Linda, I came looking for light entertainment since the TnT portion of this site has been so slow lately. What I got instead was a heart-rending glimpse into a life not unlike what the black slaves who bore their master's children in the pre-civil war south must have experienced. I would enjoy seeing you expand on this character being forced, perhaps, to interact with humans and grow to accept her human heritage. Thanks for making us think.
You are right Distracted, I should try to educate this character a bit in another story. I don't much like her, but in the spirit of Star Trek hopeful endings, I will try to make her more 'Human' and actually, more 'Vulcan' too as I see them as a moral and way underneath, a deeply compassionate people!
I tried to think which stories on the Annex are light and entertaining and I am not sure many are. Try ShouldKnowBetter's "A Truth Universally Acknowledged". I love that one. As for any of mine, I tried to be humorous in "At the Coffee Break Cafe" which is real short, so it is not a tedious read. And there are humorous momments and serious ones in my Velik story "Conceptions and Preconceptions". Oh, I think ShouldKnowBetter's "The Mean Old Vulcan and the MACCO" is humorous but set in a kind of bleak background.
Thanks, Linda. I'll try to find the time to check those out.

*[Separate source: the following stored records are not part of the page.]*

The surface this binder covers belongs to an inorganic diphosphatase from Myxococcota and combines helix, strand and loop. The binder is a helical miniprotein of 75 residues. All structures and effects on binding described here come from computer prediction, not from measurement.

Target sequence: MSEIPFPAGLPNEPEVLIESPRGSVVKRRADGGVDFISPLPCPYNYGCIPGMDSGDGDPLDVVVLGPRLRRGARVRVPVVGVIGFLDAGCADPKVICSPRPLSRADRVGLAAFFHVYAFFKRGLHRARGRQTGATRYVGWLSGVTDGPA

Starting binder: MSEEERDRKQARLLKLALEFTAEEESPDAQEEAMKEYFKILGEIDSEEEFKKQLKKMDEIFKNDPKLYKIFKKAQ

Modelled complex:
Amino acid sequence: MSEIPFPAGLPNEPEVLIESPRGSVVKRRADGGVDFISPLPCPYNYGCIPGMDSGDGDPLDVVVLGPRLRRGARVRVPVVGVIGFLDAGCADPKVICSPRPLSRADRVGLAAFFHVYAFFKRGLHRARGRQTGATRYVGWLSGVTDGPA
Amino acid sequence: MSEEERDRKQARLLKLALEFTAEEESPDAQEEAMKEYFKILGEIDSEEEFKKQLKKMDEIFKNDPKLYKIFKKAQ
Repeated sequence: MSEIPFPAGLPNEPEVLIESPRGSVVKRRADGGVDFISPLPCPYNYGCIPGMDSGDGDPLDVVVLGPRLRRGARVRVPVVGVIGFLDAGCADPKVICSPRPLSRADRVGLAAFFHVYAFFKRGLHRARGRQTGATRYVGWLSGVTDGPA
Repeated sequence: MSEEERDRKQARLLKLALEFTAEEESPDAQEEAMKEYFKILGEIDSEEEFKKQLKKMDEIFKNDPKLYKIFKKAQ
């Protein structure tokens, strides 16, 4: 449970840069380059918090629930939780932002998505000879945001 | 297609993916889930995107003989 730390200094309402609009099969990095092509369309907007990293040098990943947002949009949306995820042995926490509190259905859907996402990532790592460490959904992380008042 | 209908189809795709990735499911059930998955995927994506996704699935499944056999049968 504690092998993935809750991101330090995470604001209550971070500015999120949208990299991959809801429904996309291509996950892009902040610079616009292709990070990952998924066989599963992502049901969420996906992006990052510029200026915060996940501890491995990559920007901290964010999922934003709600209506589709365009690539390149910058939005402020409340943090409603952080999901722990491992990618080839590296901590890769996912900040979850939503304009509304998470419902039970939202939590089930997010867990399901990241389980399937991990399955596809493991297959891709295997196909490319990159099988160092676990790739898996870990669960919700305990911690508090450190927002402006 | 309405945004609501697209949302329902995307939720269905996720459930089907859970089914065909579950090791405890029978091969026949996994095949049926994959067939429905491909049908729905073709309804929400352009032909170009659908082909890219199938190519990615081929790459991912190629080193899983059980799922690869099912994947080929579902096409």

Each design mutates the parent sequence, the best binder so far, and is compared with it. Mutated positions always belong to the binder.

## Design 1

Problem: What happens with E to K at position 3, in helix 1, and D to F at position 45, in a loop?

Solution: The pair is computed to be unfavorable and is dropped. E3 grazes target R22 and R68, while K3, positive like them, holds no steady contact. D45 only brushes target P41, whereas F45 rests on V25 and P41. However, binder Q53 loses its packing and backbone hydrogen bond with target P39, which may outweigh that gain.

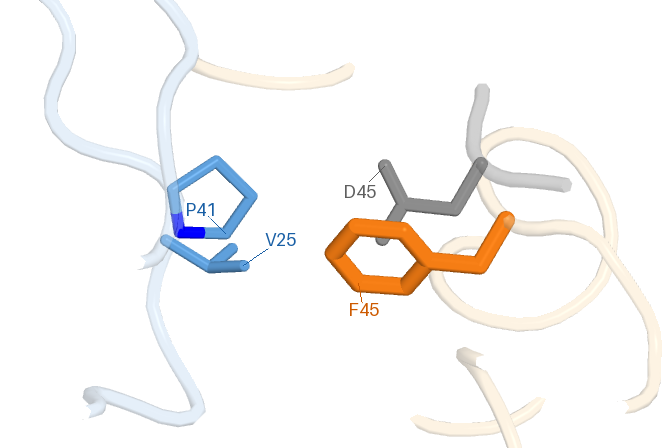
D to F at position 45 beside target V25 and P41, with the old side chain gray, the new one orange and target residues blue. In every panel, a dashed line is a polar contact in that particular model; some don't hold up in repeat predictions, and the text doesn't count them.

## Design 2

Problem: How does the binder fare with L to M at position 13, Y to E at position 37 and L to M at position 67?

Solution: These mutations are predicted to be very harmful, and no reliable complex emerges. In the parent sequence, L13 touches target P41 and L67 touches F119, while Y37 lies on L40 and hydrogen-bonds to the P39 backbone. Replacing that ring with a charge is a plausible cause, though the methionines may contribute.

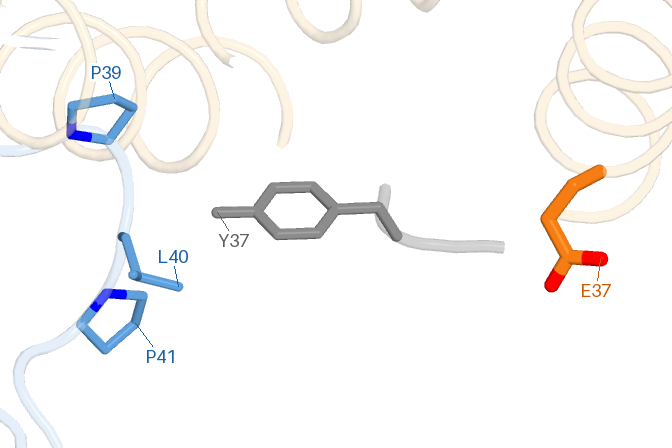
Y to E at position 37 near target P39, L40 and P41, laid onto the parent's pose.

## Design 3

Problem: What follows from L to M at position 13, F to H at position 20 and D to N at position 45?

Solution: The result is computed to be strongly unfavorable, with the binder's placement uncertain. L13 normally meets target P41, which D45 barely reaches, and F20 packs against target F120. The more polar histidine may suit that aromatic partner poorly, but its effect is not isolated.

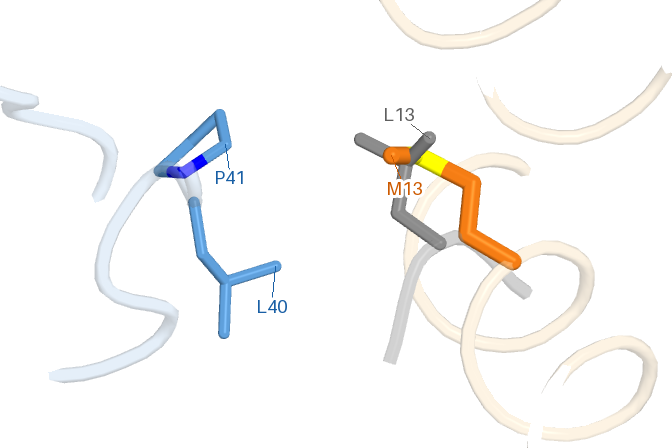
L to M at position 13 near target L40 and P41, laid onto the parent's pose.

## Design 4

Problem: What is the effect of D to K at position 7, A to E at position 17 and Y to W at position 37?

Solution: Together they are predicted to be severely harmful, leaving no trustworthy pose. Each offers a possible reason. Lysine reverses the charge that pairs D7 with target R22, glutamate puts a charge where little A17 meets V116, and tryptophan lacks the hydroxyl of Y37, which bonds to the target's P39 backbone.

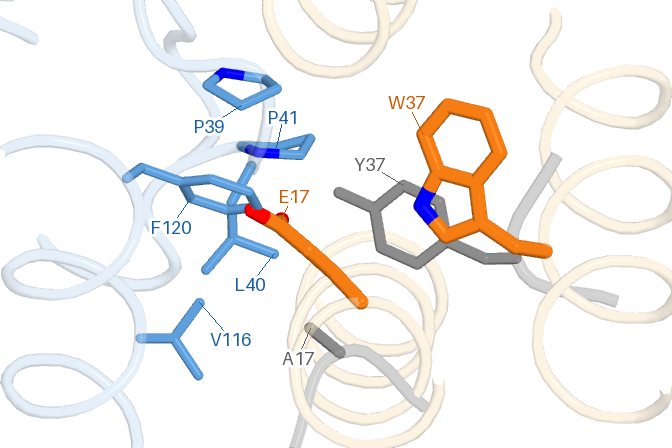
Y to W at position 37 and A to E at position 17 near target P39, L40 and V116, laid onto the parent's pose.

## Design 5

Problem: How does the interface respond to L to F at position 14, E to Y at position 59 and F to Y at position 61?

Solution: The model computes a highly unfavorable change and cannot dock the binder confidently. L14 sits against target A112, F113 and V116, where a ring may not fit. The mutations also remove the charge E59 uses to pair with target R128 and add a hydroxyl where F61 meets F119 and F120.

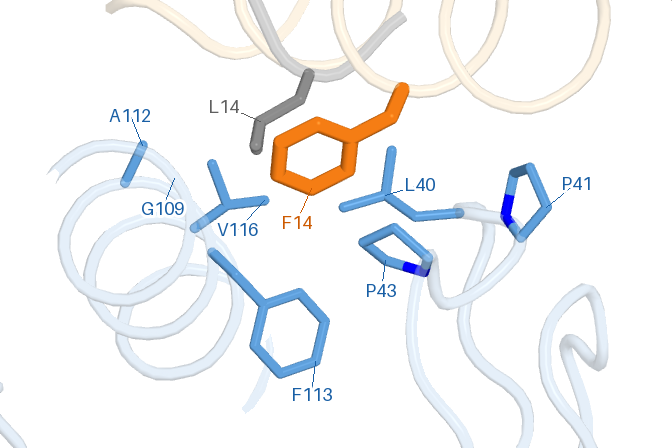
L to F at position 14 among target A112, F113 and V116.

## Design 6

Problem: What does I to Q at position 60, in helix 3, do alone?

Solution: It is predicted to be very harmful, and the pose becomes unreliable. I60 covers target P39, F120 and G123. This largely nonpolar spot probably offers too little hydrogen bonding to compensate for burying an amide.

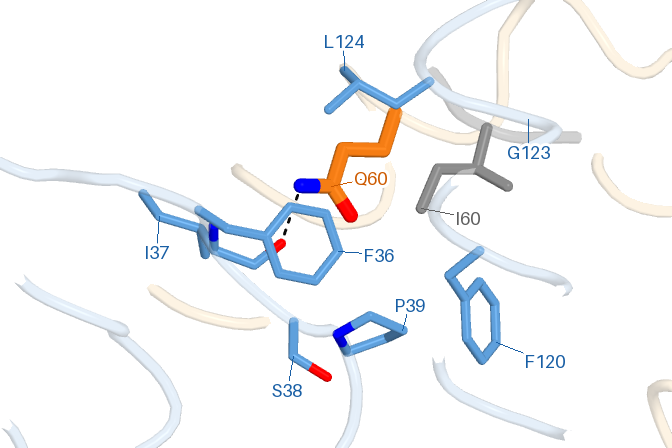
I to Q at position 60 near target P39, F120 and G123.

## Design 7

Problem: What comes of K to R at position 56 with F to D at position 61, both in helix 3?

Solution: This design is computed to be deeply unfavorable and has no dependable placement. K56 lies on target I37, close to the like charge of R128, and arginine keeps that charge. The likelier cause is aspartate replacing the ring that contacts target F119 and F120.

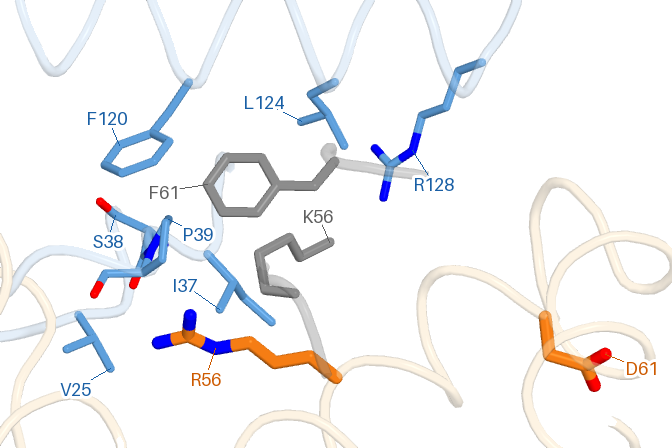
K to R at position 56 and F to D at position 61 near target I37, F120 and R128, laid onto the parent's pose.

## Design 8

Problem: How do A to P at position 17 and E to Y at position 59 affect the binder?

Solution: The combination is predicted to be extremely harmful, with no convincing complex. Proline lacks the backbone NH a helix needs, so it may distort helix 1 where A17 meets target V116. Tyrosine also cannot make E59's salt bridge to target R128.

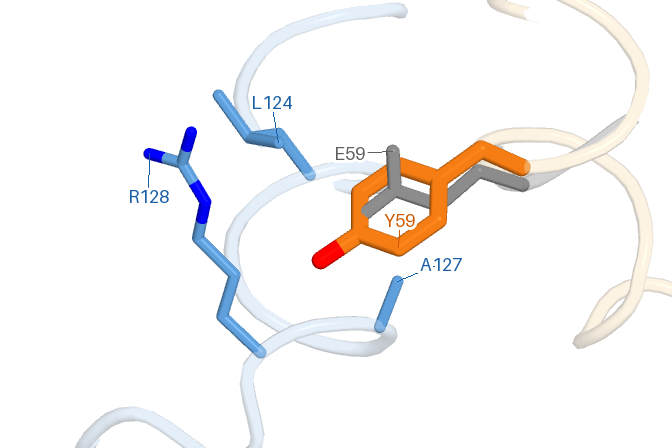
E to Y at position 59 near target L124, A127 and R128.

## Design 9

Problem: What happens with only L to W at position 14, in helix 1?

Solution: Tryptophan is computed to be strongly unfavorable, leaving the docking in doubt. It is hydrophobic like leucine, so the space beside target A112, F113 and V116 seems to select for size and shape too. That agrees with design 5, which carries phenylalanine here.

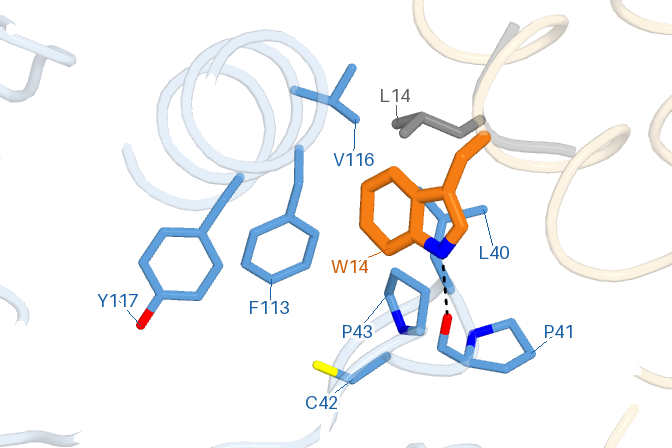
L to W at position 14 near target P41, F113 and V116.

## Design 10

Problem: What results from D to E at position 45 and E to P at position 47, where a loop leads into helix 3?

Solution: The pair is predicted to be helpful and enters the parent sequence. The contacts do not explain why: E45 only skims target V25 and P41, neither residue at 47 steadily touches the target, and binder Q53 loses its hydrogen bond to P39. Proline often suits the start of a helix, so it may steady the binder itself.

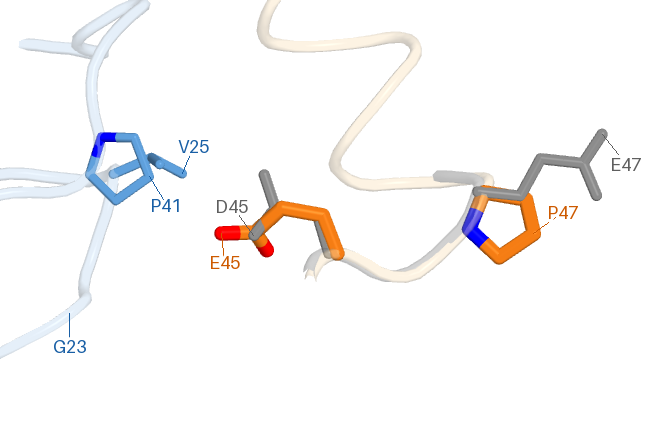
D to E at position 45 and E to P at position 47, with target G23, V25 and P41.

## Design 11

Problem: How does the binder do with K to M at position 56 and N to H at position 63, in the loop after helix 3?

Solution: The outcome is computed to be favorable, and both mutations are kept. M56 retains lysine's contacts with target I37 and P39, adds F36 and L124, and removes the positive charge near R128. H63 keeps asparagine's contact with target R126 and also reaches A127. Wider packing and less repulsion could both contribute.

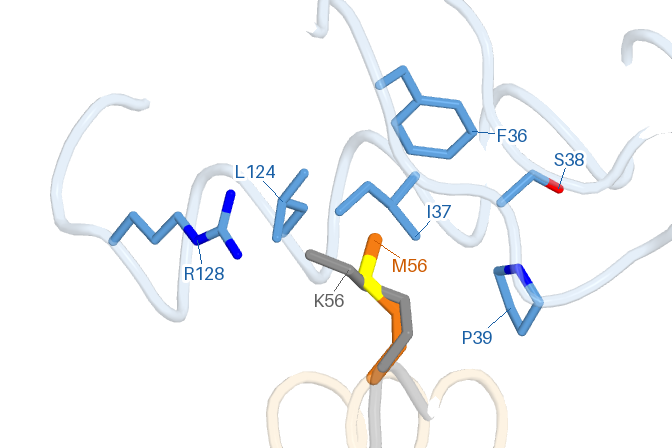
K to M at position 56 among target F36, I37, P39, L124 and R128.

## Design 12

I thought this was a good story. T'Indaan has a lot of potential. She is secretly stuck between what she is and what people think she is. I hope to see more of her and see her grow.
Well...now that I have a couple of votes in to rehabilitate T'Indaan so she grows into a better person, I will just have to do it. Maybe I could get Soval or T'Pol involved...
very potent. I must have more.
Another vote to continue this story! Well, I will just have to get on with it as soon as our household move is over. I have a few ideas...but always appreciate suggestions. Shall we rehabilitate T'Indaan? I love it when readers and writers work together to create stories.